Разбираясь с пастушеством, Фридрих пытается заодно понять, кто будет кормить его, и пока перебивается диким луком и щавелем, ест листья крапивы, обжигая рот, стебли и листья одуванчиков. Уходя со стадом в степь к терриконам, Фридрих читает стихи вслух. Вещество их кормит пастуха? Кто-то хищный на войне прислушивается к непонятному тылу.

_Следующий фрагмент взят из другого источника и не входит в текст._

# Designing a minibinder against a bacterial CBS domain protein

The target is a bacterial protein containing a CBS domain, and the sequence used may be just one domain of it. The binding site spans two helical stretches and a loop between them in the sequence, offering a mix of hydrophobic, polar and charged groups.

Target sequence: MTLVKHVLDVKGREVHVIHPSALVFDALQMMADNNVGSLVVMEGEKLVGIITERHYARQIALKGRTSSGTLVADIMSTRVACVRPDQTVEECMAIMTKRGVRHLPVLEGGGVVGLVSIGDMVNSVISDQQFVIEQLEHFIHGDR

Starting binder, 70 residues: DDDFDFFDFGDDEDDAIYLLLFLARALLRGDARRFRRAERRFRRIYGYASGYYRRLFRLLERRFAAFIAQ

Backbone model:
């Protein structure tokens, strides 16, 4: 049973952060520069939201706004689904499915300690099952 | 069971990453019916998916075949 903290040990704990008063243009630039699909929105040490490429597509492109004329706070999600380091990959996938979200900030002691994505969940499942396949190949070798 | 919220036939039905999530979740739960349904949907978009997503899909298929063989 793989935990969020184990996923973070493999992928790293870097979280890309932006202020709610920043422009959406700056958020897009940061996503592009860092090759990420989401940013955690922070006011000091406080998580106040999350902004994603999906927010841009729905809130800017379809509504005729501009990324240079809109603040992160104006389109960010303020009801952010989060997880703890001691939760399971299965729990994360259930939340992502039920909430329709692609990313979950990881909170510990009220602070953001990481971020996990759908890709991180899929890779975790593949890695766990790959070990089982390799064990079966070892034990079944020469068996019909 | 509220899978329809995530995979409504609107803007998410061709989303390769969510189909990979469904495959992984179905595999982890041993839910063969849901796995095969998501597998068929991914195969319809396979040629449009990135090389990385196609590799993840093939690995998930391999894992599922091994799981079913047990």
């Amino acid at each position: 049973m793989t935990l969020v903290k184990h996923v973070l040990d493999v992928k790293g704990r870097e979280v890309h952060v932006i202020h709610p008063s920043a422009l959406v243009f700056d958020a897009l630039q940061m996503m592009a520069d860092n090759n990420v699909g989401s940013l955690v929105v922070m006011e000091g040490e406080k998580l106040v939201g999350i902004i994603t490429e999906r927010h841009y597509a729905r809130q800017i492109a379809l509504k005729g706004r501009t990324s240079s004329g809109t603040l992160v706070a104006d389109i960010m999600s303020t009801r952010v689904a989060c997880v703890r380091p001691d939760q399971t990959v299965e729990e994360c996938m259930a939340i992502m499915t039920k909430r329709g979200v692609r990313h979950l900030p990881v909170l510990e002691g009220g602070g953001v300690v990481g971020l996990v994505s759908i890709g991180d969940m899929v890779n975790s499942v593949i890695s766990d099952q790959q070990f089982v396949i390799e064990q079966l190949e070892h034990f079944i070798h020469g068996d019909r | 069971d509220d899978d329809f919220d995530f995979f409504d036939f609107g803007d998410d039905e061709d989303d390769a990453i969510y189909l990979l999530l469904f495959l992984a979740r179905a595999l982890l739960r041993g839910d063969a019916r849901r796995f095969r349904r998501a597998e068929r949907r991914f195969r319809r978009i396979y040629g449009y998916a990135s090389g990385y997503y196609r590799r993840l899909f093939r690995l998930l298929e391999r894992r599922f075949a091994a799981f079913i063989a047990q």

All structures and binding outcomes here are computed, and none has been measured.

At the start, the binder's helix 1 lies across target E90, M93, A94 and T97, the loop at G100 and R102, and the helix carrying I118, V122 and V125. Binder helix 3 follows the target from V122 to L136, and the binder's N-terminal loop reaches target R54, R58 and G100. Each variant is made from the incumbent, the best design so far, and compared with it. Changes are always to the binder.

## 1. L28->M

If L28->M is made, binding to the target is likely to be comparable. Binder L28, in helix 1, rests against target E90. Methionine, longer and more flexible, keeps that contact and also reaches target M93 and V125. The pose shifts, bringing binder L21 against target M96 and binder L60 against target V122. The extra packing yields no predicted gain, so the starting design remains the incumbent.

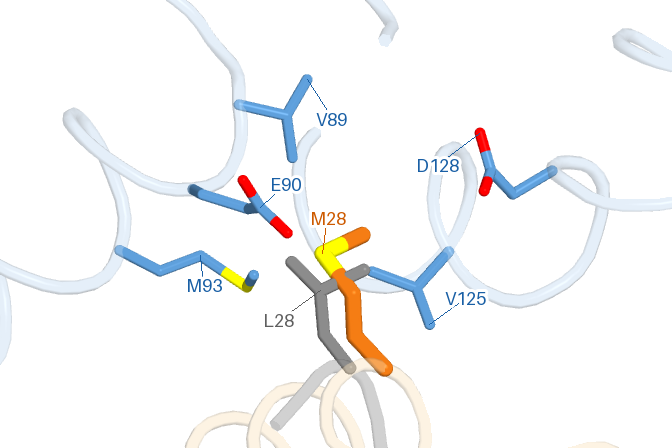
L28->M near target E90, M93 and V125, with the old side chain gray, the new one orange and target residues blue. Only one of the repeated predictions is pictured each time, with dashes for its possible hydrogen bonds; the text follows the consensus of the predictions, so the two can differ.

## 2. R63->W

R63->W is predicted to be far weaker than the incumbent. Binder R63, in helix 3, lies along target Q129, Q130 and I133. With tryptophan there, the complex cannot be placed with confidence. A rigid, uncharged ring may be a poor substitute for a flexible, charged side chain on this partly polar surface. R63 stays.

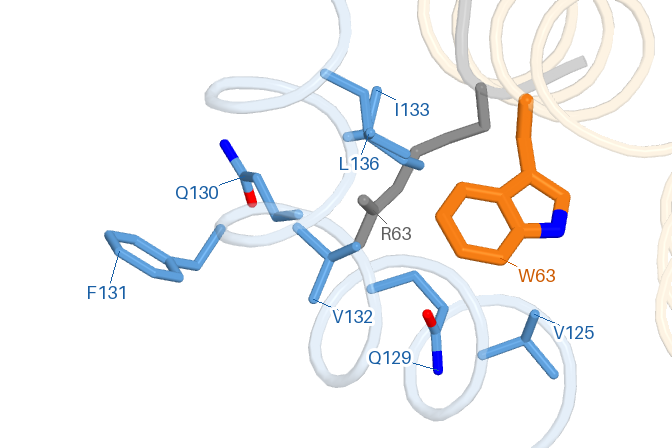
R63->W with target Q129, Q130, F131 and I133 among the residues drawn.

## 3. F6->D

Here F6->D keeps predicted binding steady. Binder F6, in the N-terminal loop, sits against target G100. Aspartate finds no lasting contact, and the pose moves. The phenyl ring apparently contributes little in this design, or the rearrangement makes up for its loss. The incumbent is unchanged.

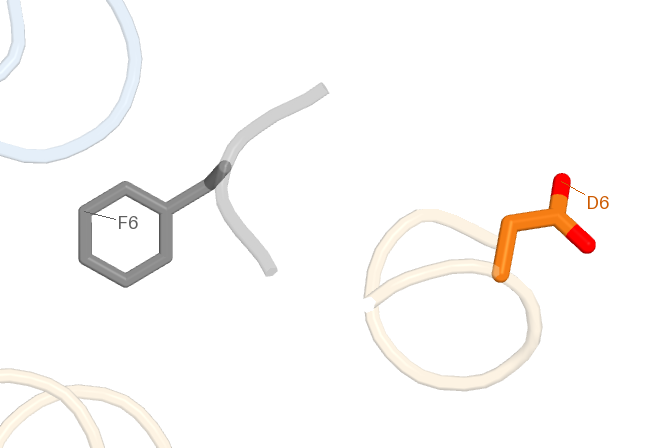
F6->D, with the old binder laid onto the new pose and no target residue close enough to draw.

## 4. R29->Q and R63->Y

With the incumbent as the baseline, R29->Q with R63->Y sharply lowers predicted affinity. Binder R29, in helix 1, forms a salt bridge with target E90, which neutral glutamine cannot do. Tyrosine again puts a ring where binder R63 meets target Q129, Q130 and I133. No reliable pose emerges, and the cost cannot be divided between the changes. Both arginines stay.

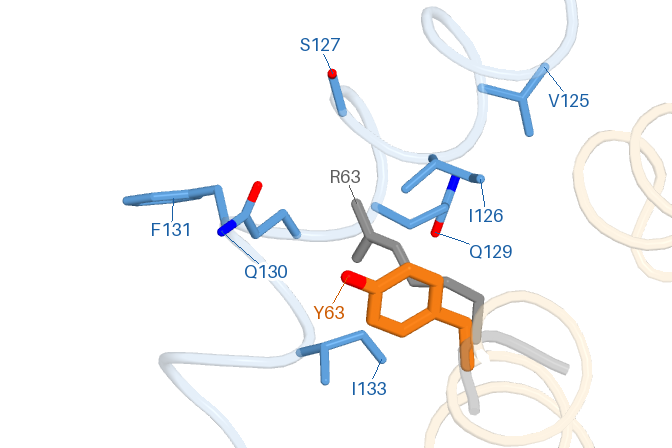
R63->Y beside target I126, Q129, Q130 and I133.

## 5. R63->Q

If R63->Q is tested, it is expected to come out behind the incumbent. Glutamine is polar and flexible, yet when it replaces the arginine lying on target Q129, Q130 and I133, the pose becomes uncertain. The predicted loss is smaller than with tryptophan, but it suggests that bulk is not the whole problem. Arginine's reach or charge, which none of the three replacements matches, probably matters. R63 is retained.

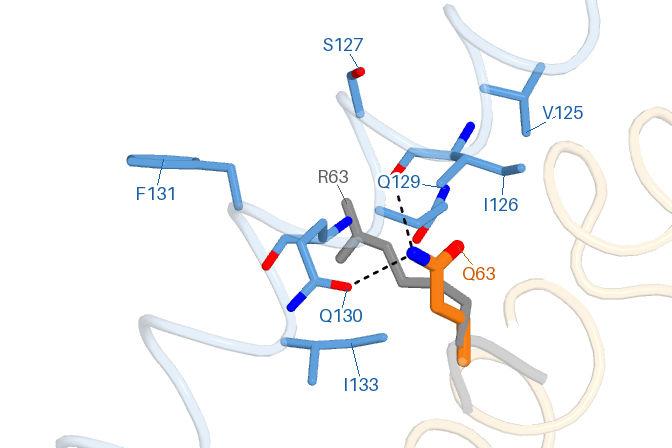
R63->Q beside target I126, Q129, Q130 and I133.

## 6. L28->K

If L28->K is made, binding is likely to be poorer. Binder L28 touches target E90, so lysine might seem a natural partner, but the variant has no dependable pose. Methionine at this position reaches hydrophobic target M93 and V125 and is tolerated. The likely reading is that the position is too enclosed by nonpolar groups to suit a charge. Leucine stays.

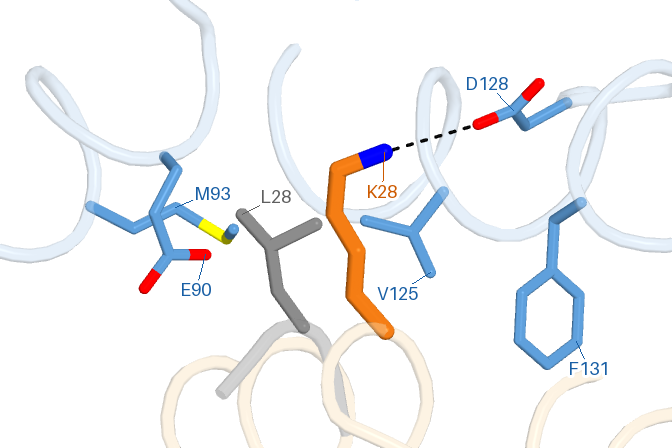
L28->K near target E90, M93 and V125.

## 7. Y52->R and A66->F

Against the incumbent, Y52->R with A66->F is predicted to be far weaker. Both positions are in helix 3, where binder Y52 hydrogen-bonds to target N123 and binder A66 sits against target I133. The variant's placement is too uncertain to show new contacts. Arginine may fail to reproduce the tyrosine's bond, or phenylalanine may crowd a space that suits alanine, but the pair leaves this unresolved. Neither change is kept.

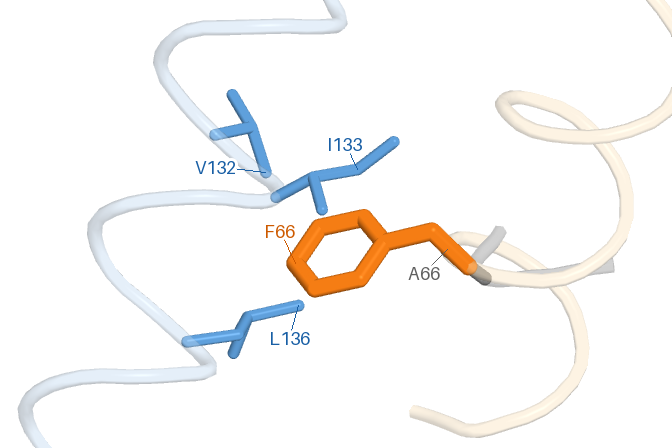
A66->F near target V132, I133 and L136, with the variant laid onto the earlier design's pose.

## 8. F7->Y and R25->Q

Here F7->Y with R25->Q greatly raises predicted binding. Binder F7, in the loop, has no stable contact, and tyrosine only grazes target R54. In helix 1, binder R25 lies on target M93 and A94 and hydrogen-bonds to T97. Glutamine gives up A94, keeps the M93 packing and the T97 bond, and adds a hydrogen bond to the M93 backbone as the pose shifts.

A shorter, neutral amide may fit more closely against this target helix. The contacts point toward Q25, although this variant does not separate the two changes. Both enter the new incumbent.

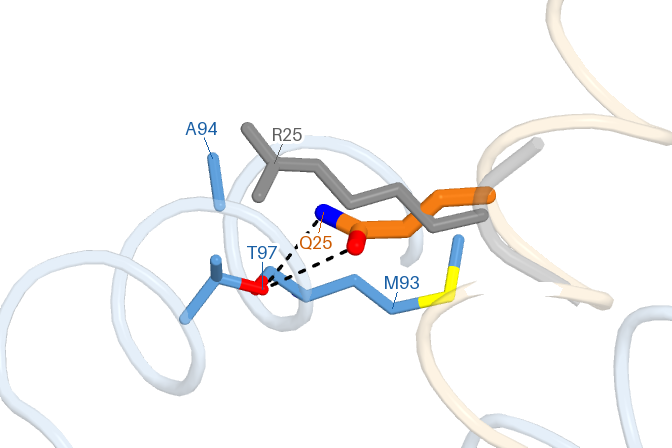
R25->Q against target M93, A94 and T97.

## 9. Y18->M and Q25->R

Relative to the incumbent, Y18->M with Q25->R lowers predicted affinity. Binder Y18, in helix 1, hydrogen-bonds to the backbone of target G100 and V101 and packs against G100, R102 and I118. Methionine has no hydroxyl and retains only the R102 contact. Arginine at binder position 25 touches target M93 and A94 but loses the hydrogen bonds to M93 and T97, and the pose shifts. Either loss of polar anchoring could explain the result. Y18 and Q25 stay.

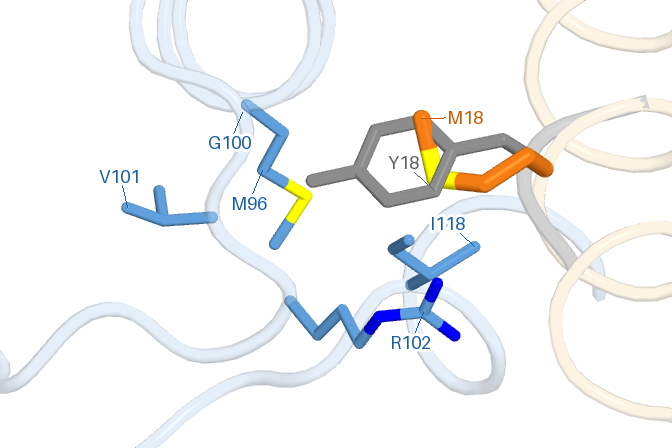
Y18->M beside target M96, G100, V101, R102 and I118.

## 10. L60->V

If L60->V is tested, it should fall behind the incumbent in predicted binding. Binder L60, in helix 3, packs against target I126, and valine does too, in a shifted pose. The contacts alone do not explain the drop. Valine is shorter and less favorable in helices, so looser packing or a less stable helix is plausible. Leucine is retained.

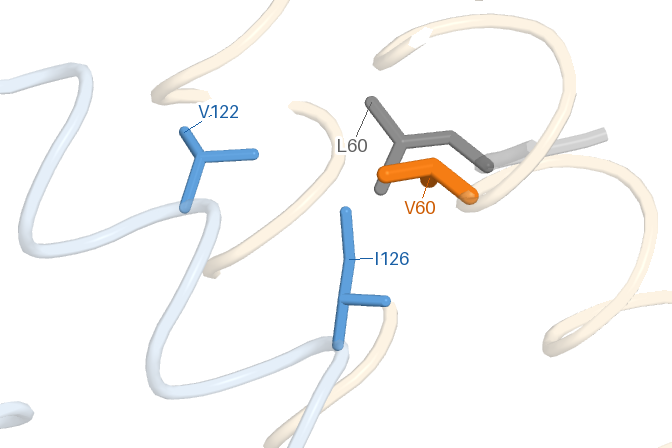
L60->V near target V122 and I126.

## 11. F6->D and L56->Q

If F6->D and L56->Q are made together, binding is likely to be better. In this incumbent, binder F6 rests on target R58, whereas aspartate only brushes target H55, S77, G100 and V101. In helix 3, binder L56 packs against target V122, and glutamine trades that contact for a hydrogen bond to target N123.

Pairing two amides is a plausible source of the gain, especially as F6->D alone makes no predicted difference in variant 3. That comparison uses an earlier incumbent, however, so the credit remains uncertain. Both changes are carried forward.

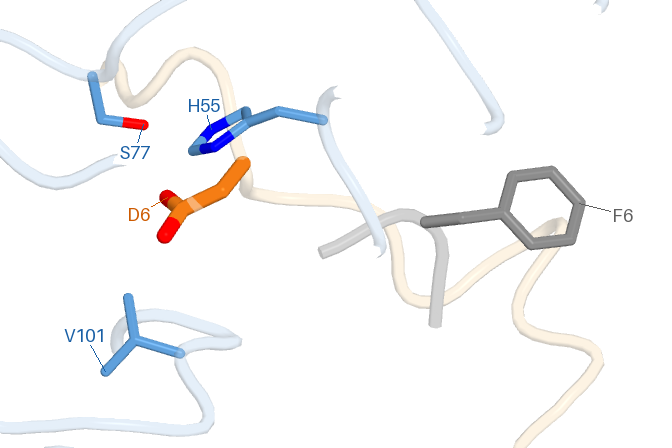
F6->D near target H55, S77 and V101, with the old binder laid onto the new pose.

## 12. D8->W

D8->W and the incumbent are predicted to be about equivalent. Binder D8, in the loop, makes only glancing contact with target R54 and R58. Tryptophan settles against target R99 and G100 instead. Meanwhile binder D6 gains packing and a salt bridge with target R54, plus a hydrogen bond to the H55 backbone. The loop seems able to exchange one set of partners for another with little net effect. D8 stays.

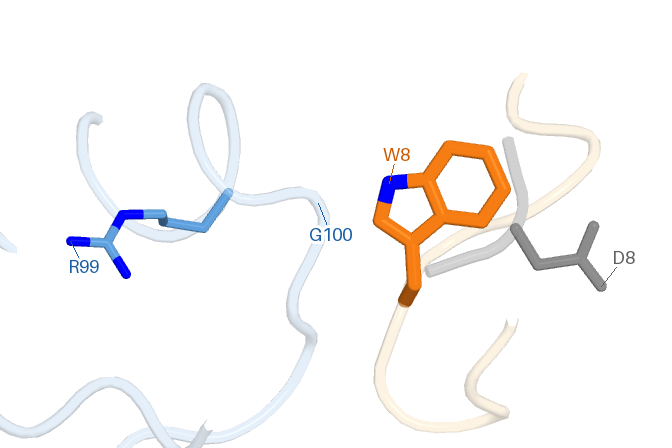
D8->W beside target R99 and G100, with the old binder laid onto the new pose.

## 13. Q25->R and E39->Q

Наконец жить к себе немца пускает старик Ерканат. Нехитрый домишко его растет в центре сиреневого сада. Зачем так много бесполезной сирени? Она даже цветет и пахнет недолго, растил бы яблони, груши, сливовые деревья. Фридрих так думает, но не говорит вслух. Кланяясь в пояс своей земле, Ерканат тоже молчит. Выжил он из ума или нет, только Бог ведает, но раненого немца он приютил.
Вздыхая, осматривает казах его рану, долго хлопочет над ней с какими-то снадобьями, потом приносит большую кружку козьего молока и лепешку.
– Ешь медленно, – строго говорит он по-русски.
Фридрих вздрагивает от двойной радости – он уже и не надеялся, что старик может разговаривать, и очень, очень рад настоящей пище и заботе.
Ерканат течет к нему своим добрым голосом:
– Я разделю это на несколько раз, Федька. А то умрешь.